LISTED RECORDS Block Start

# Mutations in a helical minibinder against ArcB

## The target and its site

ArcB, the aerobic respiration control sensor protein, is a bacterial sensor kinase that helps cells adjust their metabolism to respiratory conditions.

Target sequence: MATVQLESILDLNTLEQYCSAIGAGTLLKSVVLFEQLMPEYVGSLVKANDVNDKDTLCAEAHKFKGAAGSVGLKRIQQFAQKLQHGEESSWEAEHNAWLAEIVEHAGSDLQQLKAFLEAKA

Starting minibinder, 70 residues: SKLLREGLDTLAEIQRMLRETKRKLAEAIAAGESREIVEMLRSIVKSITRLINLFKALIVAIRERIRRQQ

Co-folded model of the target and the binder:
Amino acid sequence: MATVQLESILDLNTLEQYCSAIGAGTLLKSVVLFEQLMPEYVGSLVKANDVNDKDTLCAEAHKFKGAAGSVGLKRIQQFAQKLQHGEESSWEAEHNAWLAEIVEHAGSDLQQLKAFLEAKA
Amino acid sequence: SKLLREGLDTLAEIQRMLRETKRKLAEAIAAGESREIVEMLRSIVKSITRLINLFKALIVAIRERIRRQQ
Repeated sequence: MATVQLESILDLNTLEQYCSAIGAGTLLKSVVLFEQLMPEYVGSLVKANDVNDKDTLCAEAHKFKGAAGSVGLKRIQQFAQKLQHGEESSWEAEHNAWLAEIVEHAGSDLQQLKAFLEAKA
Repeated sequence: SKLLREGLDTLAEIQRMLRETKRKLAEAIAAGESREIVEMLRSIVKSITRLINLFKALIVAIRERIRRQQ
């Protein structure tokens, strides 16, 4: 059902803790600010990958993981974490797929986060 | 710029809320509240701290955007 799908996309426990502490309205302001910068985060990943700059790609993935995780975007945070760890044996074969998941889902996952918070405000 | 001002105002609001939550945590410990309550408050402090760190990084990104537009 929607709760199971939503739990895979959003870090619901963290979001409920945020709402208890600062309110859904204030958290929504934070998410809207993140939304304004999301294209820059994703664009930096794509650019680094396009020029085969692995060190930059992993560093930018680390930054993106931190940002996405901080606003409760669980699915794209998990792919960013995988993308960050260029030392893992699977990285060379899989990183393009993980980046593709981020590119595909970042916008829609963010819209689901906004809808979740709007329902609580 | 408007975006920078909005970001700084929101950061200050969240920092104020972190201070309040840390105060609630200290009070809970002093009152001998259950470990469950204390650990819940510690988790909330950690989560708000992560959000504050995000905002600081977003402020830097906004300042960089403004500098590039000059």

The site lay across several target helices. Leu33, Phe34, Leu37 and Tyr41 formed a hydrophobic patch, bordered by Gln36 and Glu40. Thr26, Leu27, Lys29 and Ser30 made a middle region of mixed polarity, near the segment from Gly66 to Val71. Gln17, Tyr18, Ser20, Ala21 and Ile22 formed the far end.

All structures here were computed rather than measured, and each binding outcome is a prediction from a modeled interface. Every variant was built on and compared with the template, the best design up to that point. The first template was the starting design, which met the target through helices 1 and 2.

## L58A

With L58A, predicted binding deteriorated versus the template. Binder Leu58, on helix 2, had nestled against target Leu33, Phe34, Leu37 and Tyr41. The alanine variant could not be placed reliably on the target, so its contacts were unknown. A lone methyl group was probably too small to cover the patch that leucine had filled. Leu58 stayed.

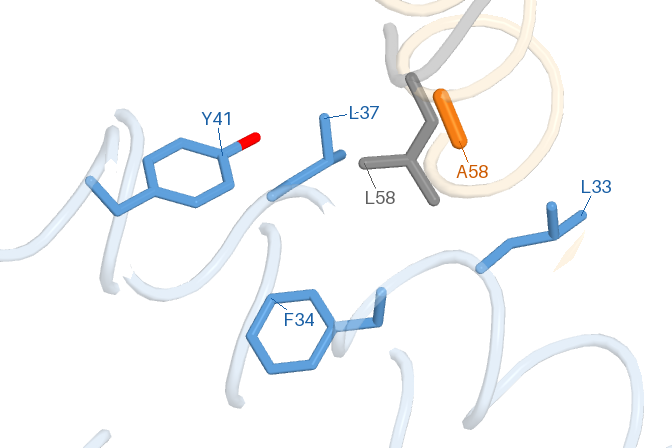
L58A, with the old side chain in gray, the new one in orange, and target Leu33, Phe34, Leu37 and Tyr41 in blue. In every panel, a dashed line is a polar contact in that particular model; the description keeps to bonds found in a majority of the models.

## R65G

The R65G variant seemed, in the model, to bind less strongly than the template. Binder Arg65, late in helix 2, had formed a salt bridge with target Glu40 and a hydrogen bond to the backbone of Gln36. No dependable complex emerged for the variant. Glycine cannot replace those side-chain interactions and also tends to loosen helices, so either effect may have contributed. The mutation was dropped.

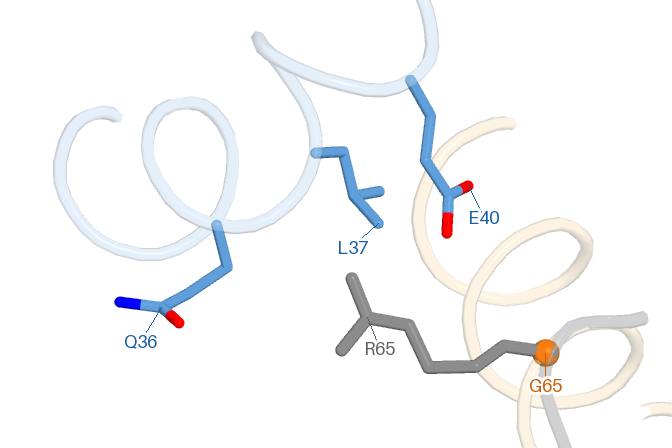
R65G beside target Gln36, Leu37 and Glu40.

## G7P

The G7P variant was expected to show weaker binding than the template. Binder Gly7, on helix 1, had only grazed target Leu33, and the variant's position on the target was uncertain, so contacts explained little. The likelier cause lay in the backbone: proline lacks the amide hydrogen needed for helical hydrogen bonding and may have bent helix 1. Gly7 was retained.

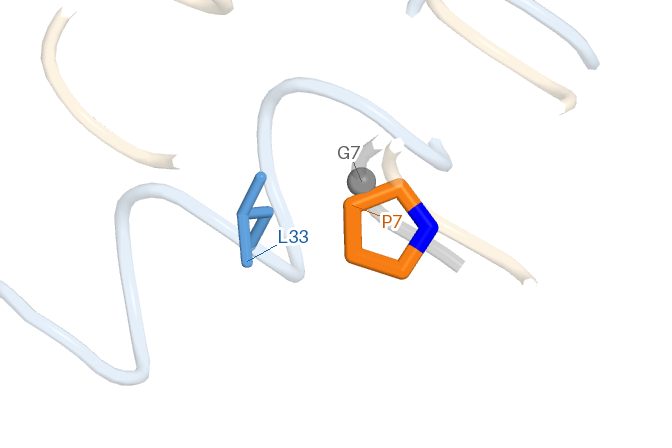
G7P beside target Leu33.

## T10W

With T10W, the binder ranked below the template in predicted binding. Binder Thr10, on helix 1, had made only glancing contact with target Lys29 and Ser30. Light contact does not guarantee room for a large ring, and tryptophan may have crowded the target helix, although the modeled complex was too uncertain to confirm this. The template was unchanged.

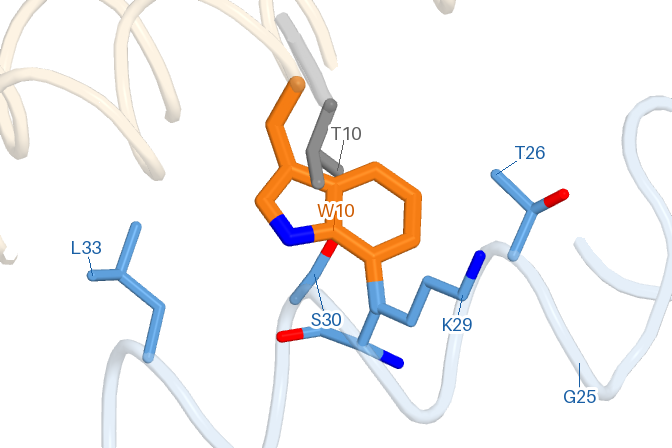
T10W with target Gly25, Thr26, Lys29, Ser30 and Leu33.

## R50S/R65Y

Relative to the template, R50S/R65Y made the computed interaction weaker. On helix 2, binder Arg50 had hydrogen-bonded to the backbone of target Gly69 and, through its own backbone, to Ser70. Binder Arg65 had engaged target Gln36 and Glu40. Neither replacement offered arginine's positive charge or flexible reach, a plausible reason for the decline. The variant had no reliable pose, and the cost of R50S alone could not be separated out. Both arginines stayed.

LISTED RECORDS Block End
LISTED RECORDS Block Start

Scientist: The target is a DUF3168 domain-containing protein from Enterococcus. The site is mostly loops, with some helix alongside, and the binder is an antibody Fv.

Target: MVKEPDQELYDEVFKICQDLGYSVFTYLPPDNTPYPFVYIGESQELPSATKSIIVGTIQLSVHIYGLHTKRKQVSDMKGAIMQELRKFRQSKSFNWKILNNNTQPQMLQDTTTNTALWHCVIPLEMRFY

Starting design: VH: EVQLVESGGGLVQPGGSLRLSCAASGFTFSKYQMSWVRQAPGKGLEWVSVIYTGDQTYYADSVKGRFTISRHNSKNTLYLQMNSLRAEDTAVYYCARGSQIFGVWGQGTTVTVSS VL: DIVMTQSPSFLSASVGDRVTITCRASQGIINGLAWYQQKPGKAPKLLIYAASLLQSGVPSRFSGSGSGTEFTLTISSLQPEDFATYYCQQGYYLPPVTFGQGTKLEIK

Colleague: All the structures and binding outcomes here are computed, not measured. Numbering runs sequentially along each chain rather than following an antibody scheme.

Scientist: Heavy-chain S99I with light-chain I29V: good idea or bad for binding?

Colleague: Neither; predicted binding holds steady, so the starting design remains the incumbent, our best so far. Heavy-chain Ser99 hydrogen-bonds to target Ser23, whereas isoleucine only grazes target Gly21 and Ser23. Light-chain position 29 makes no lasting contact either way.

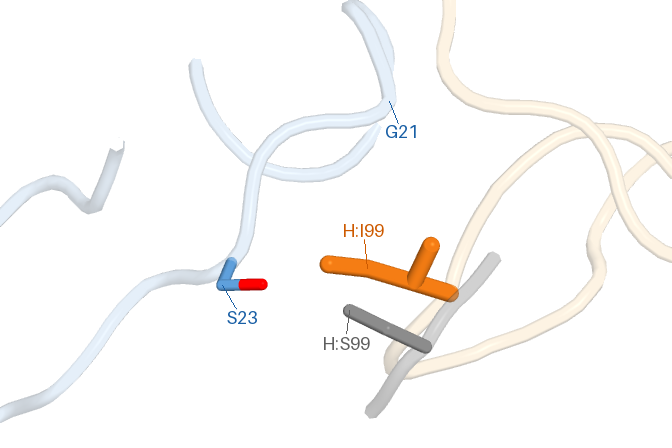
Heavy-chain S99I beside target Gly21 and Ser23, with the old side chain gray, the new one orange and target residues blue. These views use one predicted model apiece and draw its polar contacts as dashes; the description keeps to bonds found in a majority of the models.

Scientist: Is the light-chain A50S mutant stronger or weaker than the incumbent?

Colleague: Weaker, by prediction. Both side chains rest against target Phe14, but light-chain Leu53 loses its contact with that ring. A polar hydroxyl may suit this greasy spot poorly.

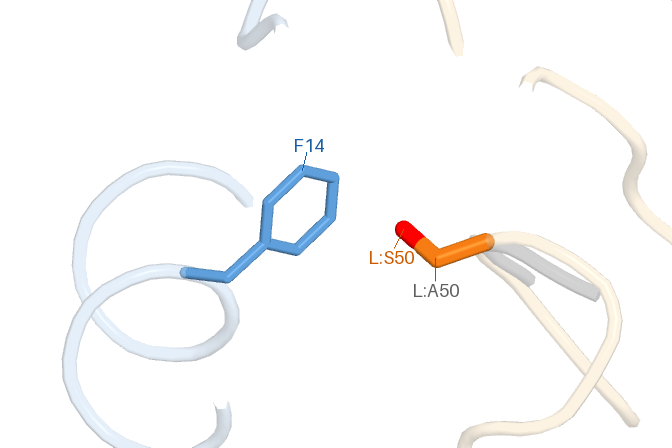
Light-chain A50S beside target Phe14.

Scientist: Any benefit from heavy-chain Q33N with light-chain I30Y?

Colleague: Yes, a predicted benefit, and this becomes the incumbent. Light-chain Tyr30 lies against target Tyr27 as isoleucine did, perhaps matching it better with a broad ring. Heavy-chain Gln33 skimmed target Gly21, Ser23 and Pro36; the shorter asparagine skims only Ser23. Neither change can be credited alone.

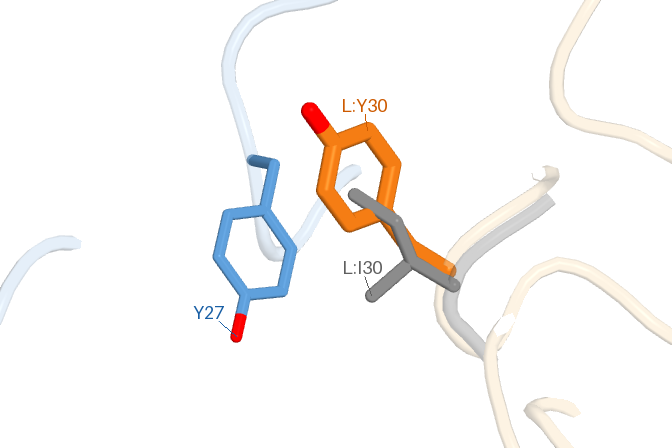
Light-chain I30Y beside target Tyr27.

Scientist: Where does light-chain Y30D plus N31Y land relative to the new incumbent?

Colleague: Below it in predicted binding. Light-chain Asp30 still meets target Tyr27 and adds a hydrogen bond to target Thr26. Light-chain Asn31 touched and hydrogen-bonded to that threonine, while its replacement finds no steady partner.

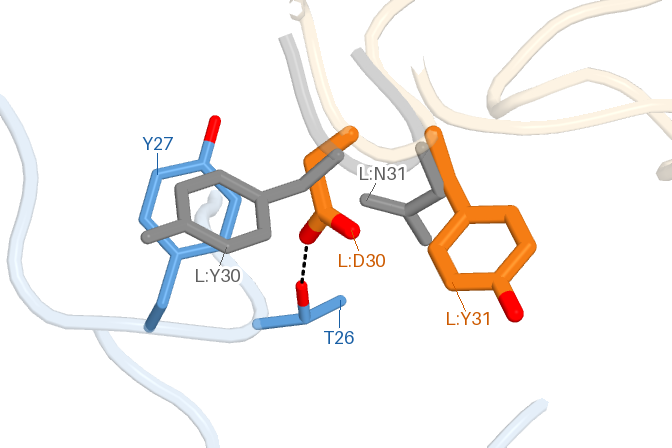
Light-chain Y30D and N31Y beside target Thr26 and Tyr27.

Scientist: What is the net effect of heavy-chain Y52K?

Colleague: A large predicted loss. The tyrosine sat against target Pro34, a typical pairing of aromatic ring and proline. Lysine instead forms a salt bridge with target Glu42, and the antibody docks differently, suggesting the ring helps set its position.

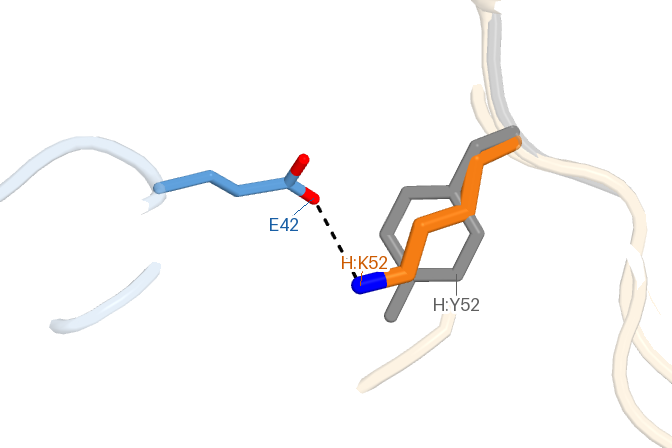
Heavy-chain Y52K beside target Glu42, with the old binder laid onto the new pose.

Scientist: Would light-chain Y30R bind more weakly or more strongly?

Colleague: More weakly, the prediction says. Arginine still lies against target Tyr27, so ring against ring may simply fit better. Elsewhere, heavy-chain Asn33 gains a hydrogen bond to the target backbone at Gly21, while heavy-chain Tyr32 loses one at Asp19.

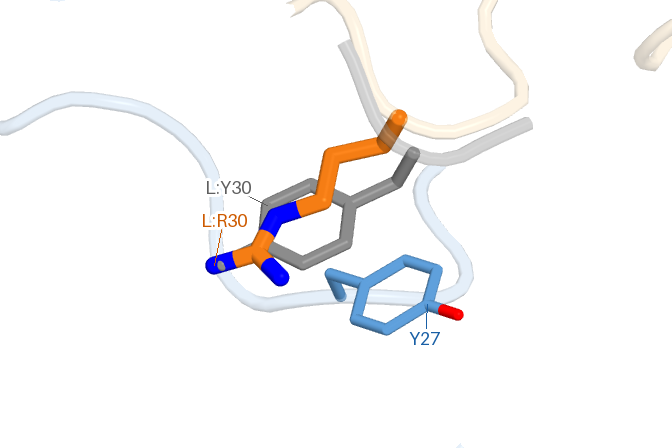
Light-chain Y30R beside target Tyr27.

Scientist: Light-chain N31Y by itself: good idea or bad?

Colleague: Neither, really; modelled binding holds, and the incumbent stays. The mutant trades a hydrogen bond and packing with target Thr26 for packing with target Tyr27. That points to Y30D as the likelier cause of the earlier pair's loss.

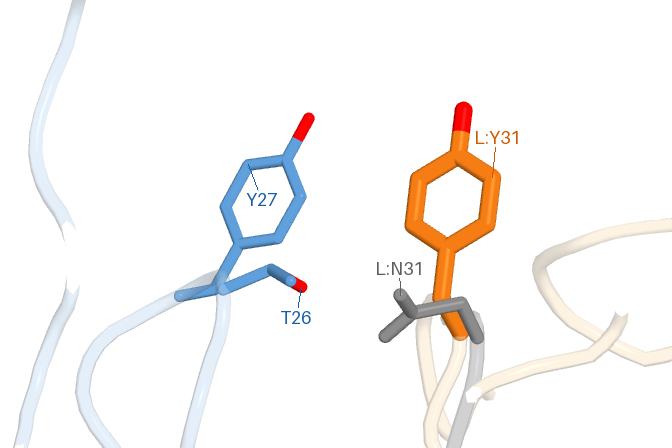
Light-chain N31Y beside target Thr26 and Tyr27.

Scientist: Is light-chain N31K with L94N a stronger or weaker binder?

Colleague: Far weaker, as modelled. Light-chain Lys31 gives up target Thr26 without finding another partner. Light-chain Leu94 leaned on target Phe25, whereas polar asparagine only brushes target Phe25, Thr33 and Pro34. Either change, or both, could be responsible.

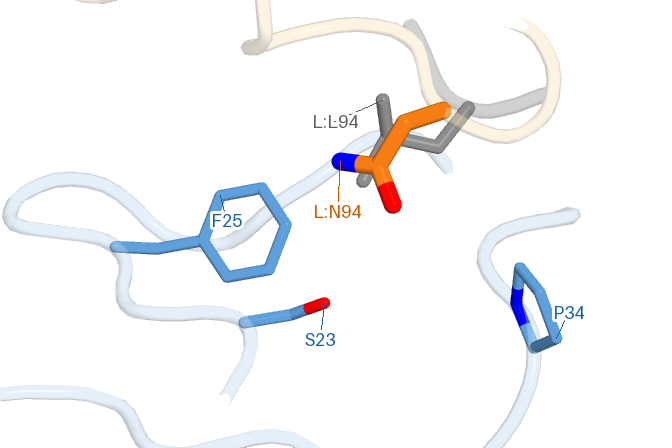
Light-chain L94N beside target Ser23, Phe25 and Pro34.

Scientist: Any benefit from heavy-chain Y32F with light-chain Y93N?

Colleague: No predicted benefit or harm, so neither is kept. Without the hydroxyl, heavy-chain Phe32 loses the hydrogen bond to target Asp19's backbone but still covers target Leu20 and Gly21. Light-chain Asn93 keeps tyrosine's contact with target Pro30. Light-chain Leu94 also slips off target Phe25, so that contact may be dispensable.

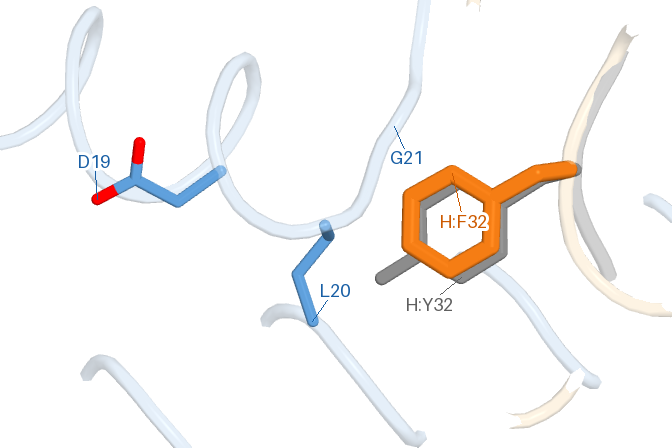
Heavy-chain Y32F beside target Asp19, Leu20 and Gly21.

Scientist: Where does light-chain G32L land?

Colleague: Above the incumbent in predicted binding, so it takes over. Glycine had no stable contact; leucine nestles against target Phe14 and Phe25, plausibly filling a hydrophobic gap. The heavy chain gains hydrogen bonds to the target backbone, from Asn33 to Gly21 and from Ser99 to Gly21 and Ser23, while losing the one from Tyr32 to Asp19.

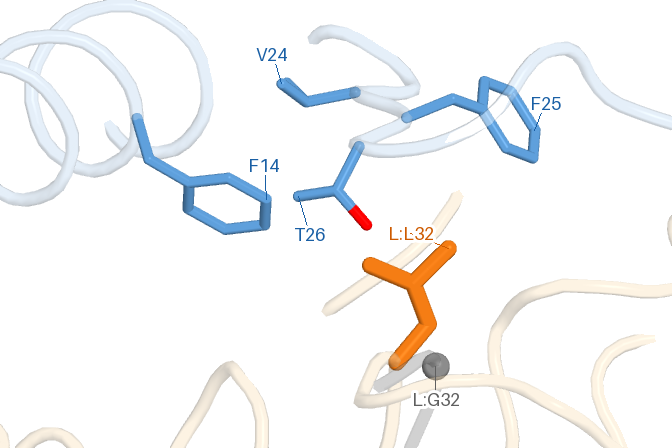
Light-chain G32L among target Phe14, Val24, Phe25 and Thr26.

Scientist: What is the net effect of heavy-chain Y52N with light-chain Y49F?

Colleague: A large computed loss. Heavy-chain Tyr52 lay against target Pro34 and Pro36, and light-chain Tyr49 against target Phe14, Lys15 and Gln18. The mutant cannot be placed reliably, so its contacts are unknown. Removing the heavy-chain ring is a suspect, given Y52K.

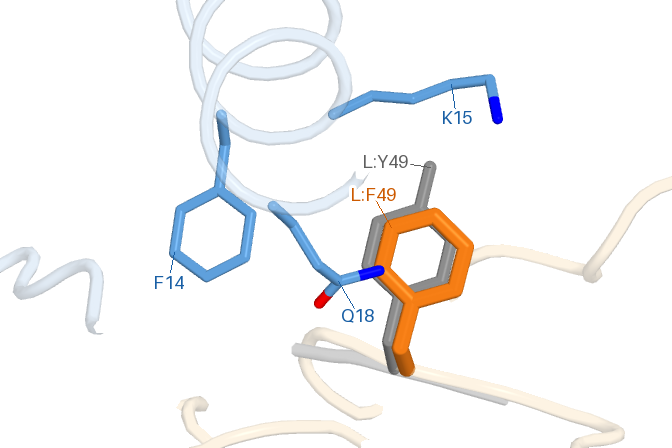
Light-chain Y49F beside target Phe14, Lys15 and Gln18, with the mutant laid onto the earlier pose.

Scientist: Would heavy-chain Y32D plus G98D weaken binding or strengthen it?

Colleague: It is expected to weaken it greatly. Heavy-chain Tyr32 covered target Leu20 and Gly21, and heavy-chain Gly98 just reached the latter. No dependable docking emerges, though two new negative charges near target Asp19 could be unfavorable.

LISTED RECORDS Block End

• **TASK DESCRIPTION**:
Give only the number of lines above that hold the string "stayed".

• **ANSWER FOR THE TASK**:
2